Regulating the coordination geometry of polyhedra in zero-dimensional metal halides for tunable emission

Although self-trapped exciton (STE) emissions in zero-dimensional metal halides have been intensively investigated, the understanding of the relationship between the coordination geometries of the metal halides and their photophysical properties is still lacking. In this work, we successfully synthesized single crystals, with strong STE emissions, of the bimetallic materials (Bmpip) 9 [Pb 3 Br 11 ](ZnBr 4 ) 2 (PbZn-Br) and (Bmpip) 9 [Pb 3 Br 11 ](MnBr 4 ) 2 (PbMn-Br), where Bmpip + is 1-butyl-1-methyl-piperidinium (C 10 H 22 N + ), via a facile anti-solvent crystallization strategy. With respect to the monometallic material, (Bmpip) 2 [PbBr 4 ] (Pb-Br), the introduction of Zn 2+ and Mn 2+ effectively alters the coordination geometry of the lead bromide polyhedral configuration from a PbBr 4 2− tetrahedron to a Pb 3 Br 11 5− trimer. As a result, the maximum emission peak of PbZn-Br exhibits an obvious red shift and the full width at half maximum is almost two-fold wider than that of Pb-Br due to stronger electron-phonon coupling.
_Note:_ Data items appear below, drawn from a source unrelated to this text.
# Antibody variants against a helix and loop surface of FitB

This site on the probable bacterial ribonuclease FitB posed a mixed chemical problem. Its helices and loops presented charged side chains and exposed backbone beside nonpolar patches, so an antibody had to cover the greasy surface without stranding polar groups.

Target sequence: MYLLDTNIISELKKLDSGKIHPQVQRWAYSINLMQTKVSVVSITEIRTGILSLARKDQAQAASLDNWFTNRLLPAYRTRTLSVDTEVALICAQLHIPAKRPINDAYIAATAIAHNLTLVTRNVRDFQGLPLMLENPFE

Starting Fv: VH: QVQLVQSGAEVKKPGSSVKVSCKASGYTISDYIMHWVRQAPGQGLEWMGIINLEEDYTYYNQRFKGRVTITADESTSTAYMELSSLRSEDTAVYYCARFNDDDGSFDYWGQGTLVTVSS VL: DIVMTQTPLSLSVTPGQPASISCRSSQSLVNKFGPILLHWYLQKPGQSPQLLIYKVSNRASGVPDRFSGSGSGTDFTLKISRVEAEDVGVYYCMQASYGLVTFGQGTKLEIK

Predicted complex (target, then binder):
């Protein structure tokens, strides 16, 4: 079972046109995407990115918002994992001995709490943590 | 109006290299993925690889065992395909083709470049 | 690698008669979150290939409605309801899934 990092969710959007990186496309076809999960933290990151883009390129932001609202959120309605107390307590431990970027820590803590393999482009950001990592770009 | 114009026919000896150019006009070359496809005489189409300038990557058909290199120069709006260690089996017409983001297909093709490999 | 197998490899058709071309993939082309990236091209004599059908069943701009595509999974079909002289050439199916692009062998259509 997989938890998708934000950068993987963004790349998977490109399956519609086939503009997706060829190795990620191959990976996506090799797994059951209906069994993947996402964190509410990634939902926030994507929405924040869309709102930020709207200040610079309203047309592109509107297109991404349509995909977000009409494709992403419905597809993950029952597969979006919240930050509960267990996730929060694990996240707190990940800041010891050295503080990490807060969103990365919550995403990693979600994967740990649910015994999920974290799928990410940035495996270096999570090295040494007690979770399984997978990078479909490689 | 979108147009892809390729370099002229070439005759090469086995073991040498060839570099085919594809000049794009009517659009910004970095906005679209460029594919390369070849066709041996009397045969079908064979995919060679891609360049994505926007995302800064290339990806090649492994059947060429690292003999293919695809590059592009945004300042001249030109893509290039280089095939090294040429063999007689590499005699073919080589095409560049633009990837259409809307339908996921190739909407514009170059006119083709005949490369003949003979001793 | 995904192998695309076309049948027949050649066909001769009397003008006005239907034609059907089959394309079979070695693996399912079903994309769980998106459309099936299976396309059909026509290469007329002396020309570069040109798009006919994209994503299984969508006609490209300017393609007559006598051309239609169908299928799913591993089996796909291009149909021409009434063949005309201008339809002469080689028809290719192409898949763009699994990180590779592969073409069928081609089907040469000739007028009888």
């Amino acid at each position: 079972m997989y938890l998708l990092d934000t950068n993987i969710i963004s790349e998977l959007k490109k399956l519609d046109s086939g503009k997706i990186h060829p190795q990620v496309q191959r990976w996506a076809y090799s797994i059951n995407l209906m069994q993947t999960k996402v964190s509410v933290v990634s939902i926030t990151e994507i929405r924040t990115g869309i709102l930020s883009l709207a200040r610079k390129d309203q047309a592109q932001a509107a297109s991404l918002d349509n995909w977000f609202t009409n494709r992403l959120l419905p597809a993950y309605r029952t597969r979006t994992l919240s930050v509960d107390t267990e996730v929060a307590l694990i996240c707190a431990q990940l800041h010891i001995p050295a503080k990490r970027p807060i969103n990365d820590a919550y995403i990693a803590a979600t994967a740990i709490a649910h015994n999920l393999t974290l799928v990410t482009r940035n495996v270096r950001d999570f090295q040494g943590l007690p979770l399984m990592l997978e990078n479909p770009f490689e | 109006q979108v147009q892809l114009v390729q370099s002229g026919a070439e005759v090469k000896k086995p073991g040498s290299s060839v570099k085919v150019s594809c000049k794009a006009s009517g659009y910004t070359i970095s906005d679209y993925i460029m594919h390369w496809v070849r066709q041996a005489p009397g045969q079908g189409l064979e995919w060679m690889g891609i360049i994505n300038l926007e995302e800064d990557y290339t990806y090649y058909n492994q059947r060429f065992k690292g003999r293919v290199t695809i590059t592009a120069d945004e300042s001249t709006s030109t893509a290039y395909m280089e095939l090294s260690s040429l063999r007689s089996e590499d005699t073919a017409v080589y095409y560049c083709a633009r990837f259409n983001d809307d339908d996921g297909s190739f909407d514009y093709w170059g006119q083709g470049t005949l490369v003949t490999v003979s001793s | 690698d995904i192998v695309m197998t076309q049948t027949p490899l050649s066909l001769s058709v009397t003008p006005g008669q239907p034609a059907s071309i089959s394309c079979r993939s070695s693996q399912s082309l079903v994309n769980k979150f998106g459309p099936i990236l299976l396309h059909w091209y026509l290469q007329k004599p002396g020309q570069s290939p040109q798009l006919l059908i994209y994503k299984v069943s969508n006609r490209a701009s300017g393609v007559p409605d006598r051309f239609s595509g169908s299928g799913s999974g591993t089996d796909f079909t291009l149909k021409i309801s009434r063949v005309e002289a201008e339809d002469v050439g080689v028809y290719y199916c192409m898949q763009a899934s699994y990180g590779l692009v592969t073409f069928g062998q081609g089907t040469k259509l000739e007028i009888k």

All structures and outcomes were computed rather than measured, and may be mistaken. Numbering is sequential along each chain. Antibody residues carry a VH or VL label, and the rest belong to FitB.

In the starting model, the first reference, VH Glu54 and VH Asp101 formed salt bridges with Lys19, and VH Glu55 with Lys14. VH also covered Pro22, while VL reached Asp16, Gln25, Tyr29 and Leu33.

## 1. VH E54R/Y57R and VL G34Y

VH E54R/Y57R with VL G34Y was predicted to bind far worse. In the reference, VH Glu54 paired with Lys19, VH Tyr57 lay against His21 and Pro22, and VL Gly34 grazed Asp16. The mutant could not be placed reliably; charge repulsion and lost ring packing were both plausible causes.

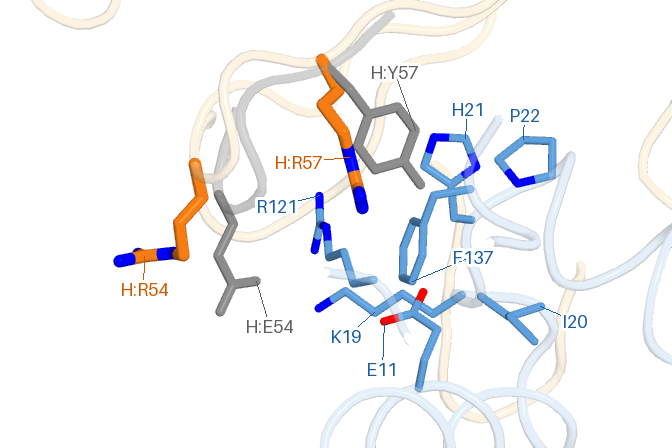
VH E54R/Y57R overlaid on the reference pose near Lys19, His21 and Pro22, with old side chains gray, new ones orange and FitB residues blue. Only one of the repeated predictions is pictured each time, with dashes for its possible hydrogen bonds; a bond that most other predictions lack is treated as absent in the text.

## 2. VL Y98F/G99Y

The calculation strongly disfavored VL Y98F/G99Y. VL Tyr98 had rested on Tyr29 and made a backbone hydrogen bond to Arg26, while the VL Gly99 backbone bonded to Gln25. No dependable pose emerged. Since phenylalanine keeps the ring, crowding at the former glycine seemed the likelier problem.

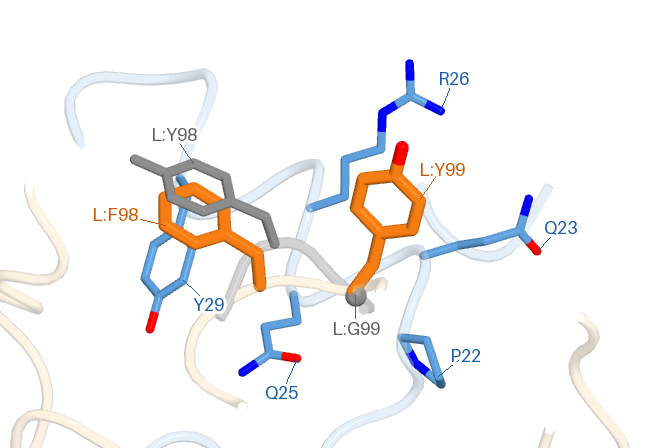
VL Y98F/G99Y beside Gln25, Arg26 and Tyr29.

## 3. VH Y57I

Moreover, due to the intrinsic emission of the Mn 2+ ions, an intriguing tunable emission was achieved in PbMn-Br with an impressively high photoluminescence quantum yield of up to 67%. The ultra-stable PbMn-Br single crystals show potential as an ideal down-conversion phosphor for use in UV-pumped white light-emitting diode devices. The introduction of Zn 2+ and Mn 2+ to (Bmpip) 2 [PbBr 4 ] effectively alters the polyhedral configuration from a PbBr 4 2− tetrahedron to a Pb 3 Br 11 5− trimer. As a result, the self-trapped exciton emission properties are significantly enhanced.